Yard Work - Part Two: Armegedon

And The Trees Come Tumbling Down
Here's where we started - a nicely landscaped back yard with big silver maples. Granted, they are still wearing their winter coat of barren branches, but when summer arrives, the leaves provide us with much needed shade, especially since this is the West facing side of our home. We knew it was going to be a sad couple of days as these majestic trees joined their friends in tree heaven.

For two days, chain saws sawed, branch grinders ground, while a crazy man in a hydraulic bucket rained heavy chunks of wood down on my neatly manicured lawn leaving mini bomb craters all over.


Bonneville Aftermath
After a crew of 9 "Natural Resource Specialists" (aka unemployed loggers) had finished, a total of seven trees were downed so they would not endanger the precious power lines that pass approximately 300 feet over our property.


Battle Fatigue
Things are quiet now. Sawdust covers my house and workshop. My dog LB looks at me with the battle weary eyes of a tired combat veteran. My other dog Joey is employing a little known stress reduction technique - nibbling his front paws for hours. I'm drinking fermented grape juice and suppressing anarchistic thoughts.

All is well.

Wednesday, June 08, 2011

Yard Work - Part One: Redesigning Your Property For Free

The title says it all!
Now, doesn't this sound exciting? If you're into piles of wood, stumps, and mounds of duff (wood chips mixed with dirt and chunks of root) then you've come to the right place.
My hope is those who love sawdust don't even know this blog exists. But since our backyard has undergone such a drastic change, those "insiders" whose names begin with "J" will have a permanent record of an exceptional non-event in the life of their mother (whose first name coincidentally also begins with "J".)
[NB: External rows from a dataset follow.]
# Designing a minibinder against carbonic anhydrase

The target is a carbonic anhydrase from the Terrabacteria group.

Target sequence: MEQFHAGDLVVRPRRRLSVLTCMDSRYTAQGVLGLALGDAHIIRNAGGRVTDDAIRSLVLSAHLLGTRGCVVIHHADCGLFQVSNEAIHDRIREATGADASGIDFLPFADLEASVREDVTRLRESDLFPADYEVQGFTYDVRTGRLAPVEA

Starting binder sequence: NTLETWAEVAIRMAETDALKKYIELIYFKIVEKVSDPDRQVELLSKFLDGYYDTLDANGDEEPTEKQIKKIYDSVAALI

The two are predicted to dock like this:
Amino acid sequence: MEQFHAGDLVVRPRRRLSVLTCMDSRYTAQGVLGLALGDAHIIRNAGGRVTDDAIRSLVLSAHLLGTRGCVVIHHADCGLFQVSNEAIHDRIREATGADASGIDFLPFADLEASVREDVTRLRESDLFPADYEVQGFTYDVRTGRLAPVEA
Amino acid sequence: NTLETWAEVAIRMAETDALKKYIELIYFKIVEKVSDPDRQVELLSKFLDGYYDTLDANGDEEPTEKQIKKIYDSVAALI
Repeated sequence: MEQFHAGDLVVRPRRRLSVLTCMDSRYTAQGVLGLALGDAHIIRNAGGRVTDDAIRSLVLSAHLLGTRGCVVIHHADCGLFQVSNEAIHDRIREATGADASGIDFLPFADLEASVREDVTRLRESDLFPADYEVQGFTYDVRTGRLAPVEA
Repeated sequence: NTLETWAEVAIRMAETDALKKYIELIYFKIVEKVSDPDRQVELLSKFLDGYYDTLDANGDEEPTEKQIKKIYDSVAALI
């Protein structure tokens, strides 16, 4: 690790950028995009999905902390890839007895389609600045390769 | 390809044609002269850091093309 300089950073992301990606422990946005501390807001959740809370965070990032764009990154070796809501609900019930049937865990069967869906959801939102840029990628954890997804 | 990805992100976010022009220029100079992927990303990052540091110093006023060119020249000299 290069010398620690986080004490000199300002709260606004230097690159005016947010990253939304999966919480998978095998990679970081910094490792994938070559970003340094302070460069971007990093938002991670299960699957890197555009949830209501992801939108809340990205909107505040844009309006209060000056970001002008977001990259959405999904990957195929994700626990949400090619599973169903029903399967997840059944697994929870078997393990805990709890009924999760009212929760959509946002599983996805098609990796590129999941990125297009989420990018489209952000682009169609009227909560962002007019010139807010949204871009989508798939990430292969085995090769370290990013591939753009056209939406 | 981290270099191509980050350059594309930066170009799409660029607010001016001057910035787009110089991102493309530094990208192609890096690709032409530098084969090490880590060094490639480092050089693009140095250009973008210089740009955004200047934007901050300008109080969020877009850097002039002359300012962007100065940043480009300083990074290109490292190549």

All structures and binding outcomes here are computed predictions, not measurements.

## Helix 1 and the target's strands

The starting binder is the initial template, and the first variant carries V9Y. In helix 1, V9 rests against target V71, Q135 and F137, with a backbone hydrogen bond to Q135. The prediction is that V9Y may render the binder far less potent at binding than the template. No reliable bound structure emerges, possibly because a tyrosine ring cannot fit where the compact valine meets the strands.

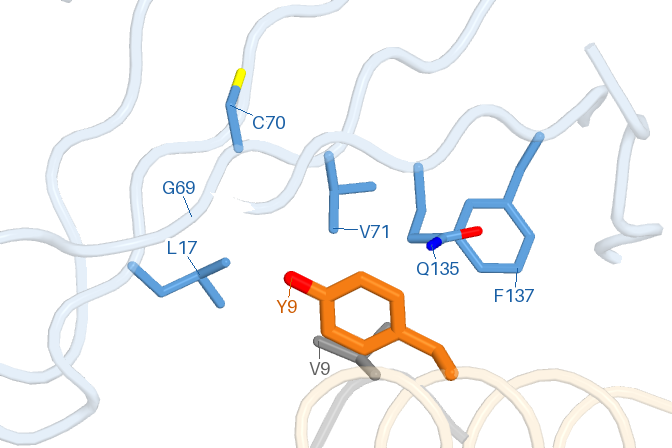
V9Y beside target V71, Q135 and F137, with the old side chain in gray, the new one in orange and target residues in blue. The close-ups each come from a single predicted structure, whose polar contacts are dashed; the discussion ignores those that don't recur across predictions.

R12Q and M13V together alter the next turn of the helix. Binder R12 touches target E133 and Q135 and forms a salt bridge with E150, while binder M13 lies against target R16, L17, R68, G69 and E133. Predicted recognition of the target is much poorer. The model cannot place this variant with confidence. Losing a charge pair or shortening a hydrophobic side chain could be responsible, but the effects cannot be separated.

The Arrival of Bonneville's hit man.
His name is Carlos and he's very polished and suave. He explains their new policy now excludes trimming branches under power lines and only includes total annihilation of trees living happily underneath. It does not matter their power lines are about 200 feet over our yard and that no tree would ever grow that high. No, no, that's way too logical. Since they have the legal right-of-way, we can only watch as our beautiful backyard becomes the latest clear-cut in Oregon. (Luckily, we have tons of them in our National Forests so we won't have to deal with campers and tourists at all hours!)

To Be Continued
The next installment will deal with the exciting (and epic) adventures of Father Time-Urban Forester as he navigates the eccentricities and mine-bending complexities of a Federal Government Agency. (Note to Homeland Security: I am old, weak, and helpless; a veteran, a true patriot, and devoted centrist. Do not fear me. That's my kid's job.)